◆ WHAT IS REQUIRED ◆
In the records below, find the line containing "Interviewer: The first", then copy that line and all lines after it, exactly, omitting every picture.
========================
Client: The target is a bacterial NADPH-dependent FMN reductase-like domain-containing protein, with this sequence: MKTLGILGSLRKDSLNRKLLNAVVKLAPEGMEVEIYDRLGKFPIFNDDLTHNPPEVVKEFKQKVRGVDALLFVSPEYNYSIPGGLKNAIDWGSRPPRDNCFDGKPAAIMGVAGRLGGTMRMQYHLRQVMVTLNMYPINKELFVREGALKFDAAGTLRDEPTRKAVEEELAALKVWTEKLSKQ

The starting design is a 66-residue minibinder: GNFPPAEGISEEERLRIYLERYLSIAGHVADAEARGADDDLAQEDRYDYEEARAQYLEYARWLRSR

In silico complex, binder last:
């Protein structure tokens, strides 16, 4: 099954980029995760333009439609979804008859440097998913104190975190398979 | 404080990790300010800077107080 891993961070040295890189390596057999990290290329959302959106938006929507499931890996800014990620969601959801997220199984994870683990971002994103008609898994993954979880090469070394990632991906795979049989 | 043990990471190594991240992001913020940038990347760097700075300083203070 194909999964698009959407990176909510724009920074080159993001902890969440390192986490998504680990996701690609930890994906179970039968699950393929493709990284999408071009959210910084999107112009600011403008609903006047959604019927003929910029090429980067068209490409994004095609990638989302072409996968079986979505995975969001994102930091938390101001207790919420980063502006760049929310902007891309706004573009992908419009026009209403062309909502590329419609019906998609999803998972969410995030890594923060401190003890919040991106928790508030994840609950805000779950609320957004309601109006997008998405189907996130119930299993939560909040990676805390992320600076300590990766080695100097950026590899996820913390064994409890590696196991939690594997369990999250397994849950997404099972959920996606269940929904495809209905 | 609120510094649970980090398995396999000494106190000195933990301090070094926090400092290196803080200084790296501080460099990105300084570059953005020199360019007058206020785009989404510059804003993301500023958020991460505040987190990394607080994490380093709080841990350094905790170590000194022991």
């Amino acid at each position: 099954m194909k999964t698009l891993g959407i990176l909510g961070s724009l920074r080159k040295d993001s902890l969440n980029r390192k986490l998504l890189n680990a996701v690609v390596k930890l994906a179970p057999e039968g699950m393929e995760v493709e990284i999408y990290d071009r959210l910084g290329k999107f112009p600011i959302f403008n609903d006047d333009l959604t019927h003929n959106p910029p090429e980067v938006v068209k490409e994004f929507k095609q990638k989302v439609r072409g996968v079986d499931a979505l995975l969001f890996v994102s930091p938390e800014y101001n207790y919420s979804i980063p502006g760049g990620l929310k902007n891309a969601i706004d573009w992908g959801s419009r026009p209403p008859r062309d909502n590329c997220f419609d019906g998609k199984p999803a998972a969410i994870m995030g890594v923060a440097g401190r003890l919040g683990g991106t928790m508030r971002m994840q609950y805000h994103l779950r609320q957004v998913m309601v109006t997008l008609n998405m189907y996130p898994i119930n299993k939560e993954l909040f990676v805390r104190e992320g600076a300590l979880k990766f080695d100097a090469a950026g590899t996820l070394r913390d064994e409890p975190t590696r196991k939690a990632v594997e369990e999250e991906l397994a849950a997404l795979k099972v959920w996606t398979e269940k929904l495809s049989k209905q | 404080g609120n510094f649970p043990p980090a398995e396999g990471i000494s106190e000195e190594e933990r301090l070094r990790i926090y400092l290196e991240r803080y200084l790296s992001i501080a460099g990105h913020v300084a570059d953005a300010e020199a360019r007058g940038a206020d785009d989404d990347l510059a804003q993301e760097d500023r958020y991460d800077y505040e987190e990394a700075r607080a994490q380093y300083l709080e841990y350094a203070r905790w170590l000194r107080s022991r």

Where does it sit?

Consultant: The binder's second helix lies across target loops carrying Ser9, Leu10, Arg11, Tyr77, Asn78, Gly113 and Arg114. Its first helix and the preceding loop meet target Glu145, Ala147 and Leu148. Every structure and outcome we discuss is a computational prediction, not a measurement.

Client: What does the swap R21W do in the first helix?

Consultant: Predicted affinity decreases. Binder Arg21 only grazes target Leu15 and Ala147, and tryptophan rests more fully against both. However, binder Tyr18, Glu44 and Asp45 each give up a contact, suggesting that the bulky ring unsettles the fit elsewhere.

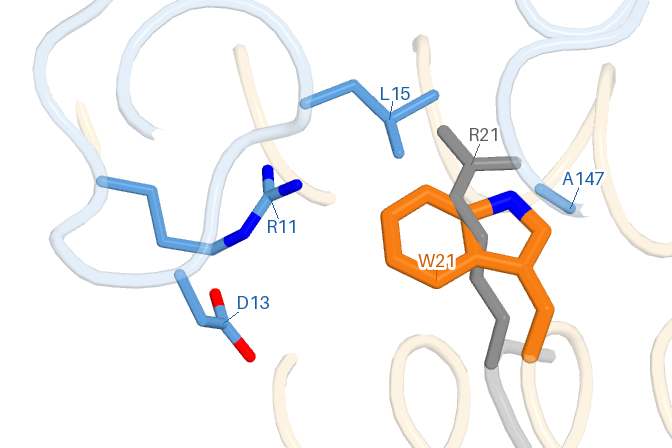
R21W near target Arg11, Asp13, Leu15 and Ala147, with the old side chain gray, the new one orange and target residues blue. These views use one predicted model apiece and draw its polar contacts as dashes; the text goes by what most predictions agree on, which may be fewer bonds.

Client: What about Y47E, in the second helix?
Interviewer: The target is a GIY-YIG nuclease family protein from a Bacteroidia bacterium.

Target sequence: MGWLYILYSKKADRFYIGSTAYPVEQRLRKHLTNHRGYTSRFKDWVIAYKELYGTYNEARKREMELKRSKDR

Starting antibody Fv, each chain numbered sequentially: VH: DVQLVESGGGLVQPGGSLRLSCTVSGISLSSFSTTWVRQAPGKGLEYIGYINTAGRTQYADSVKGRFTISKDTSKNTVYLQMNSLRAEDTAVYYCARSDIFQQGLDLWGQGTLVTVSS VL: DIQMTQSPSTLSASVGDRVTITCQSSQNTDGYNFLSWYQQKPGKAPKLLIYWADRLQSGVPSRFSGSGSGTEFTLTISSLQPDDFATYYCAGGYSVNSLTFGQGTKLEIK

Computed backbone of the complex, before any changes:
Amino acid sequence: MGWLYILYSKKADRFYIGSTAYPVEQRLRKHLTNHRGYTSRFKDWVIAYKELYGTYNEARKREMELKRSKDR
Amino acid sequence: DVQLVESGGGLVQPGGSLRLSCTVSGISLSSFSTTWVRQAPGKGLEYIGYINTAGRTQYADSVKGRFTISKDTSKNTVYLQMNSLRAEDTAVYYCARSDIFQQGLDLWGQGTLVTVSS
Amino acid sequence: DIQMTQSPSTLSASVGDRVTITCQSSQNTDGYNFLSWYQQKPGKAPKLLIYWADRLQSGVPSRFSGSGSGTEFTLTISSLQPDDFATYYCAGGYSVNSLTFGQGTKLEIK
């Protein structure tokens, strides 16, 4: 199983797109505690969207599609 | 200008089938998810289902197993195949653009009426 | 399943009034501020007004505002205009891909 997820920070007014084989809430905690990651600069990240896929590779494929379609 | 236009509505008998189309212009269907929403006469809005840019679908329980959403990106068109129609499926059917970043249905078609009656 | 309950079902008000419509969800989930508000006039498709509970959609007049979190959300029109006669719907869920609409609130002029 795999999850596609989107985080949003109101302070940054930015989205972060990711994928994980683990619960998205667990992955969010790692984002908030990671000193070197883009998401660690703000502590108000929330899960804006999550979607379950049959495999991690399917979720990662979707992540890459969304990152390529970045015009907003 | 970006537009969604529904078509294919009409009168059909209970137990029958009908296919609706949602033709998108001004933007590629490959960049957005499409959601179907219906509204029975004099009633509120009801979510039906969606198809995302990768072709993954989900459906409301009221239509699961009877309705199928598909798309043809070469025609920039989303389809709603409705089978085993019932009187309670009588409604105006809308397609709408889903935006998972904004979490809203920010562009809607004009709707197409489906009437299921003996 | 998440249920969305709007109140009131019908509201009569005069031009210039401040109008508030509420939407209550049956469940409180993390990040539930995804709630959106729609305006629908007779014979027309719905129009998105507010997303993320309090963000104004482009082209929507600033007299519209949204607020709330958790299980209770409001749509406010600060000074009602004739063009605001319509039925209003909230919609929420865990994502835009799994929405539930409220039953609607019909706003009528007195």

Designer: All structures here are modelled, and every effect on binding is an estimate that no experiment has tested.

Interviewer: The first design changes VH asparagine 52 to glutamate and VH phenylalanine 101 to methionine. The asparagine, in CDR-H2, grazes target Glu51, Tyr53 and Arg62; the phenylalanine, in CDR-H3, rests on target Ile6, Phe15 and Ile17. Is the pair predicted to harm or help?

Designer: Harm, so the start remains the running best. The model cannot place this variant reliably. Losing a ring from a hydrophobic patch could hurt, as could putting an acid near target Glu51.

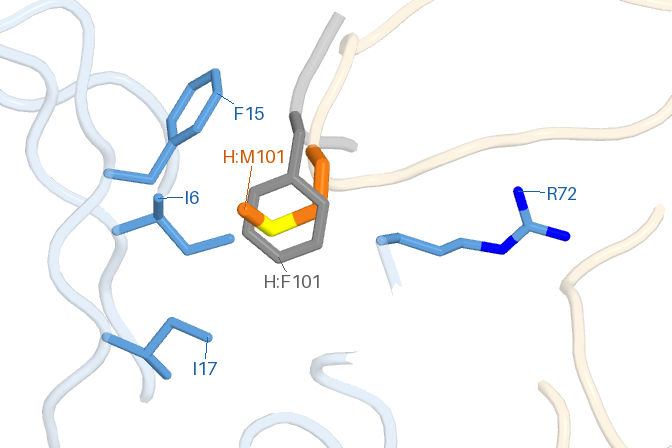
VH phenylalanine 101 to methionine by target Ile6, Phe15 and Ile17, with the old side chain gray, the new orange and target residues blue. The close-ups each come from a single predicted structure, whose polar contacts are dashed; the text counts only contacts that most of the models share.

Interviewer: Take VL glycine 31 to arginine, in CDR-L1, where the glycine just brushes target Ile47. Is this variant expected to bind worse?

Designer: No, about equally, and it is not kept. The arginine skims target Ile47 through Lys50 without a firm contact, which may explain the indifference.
========================
◆ WRITTEN SOLUTION ◆
Interviewer: The first design changes VH asparagine 52 to glutamate and VH phenylalanine 101 to methionine. The asparagine, in CDR-H2, grazes target Glu51, Tyr53 and Arg62; the phenylalanine, in CDR-H3, rests on target Ile6, Phe15 and Ile17. Is the pair predicted to harm or help?

Designer: Harm, so the start remains the running best. The model cannot place this variant reliably. Losing a ring from a hydrophobic patch could hurt, as could putting an acid near target Glu51.

VH phenylalanine 101 to methionine by target Ile6, Phe15 and Ile17, with the old side chain gray, the new orange and target residues blue. The close-ups each come from a single predicted structure, whose polar contacts are dashed; the text counts only contacts that most of the models share.

Interviewer: Take VL glycine 31 to arginine, in CDR-L1, where the glycine just brushes target Ile47. Is this variant expected to bind worse?

Designer: No, about equally, and it is not kept. The arginine skims target Ile47 through Lys50 without a firm contact, which may explain the indifference.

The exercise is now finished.